Example: this article.
A bit the same why although I love the keychain in macOS, it also makes me uncomfortable. Lose your phone and laptop in a theft or fire and you are locked out from your Apple account. Goodbye online presence.
That is why you should ship a pristine HTML+CSS+JS environment that can use subtle web crypto. YOU show what is being signed. And then the device can sign its hash using the secure enclave.
And you CAN do attestation even on consumer devices, by using the Device or AppAttest framework (I think that’s what it’s called). I did it myself in our app. It does show up 100% of the time but when it does it’s useful.
PS: being the web3 / blockchain geek that I am, I will tell you stuff that triggers anticryptobros on HN.
The Web3 ecosystem already has a standard called EIP712 for signing structured data. If you want to stick to standards, use that!
The secure enclaves all use P-256 (sometimes called R-256) while Bitcoin / Web3 uses K-256 (the Koeblitz curve, they distrust the NIST curve or whatever).
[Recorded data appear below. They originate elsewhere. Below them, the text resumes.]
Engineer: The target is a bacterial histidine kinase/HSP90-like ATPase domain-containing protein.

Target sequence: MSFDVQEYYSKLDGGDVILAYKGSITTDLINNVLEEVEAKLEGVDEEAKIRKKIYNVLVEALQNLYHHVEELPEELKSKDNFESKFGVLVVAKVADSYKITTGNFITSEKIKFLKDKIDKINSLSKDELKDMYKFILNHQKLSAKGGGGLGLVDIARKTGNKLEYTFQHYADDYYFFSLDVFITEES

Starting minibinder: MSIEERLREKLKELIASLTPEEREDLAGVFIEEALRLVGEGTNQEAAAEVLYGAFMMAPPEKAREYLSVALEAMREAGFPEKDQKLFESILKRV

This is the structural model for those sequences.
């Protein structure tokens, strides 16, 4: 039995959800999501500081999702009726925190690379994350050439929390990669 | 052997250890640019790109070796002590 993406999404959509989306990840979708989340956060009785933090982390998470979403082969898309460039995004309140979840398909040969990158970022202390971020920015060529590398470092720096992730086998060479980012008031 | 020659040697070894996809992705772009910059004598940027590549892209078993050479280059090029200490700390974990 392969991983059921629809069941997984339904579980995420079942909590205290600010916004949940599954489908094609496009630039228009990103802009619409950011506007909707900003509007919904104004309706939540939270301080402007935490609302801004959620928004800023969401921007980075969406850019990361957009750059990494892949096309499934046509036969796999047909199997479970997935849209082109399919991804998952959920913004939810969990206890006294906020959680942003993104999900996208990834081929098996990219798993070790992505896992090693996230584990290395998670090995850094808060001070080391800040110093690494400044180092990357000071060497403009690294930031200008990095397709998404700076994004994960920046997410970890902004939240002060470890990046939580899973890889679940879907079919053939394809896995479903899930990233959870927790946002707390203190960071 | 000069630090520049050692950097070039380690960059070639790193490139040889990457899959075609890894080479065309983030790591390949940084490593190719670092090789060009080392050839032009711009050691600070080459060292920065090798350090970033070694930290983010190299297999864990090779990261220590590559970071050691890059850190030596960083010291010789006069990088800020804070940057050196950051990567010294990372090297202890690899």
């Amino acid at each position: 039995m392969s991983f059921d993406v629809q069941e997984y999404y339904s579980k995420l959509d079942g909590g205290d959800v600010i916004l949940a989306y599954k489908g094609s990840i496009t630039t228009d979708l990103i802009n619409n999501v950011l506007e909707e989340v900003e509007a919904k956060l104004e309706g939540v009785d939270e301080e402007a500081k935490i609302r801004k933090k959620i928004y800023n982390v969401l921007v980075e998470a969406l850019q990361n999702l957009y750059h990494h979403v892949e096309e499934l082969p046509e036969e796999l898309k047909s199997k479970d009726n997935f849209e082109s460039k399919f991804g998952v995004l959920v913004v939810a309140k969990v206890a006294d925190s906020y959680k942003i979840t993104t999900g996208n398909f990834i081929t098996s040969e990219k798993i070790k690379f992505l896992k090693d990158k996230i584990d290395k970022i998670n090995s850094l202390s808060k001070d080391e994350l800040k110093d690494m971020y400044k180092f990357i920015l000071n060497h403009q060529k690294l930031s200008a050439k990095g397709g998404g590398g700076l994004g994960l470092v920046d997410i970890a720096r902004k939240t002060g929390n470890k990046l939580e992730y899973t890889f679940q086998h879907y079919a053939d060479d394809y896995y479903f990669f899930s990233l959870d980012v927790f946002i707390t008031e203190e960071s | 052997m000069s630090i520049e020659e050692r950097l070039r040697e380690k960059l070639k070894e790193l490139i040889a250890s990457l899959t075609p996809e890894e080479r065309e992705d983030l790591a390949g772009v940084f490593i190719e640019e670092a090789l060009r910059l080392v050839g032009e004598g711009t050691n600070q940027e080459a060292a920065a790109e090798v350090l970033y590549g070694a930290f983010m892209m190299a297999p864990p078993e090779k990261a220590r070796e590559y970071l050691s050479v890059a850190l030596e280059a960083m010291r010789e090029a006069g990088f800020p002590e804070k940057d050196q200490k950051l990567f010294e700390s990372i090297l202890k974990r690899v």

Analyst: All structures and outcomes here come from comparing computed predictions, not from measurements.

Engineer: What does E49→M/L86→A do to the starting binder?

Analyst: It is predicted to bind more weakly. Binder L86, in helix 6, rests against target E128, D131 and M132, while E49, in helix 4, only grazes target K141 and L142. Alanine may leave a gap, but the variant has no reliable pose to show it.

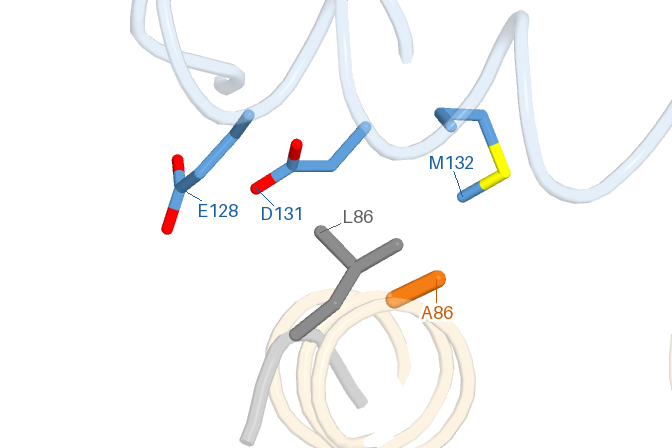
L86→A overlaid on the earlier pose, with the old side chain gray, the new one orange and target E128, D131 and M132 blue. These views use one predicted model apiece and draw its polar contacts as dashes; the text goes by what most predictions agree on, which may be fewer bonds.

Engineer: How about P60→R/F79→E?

So that means you’re going to have to use Abstract Accounts and the new precompiled smart contracts to verify P256 signatures, which only Binance Smart Chain and a handful of other chains have deployed. Luckily BSC is the most widely used chain by volume and has plenty of money sloshing around so you can build your trustless programs there. If you want to be totally trustless — LET THE SMART CONTRACTS GENERATE THE CHALLENGE TO BE SIGNED BY THE AUTHENTICATOR. Then have it sign the temporary k256 public key (from the keypair) to use, as long as your session is open you can then add use your private key to sign transactions. As usual, do this for small amounts per day, transactions that move larger amounts should still require use of multisig keys etc.)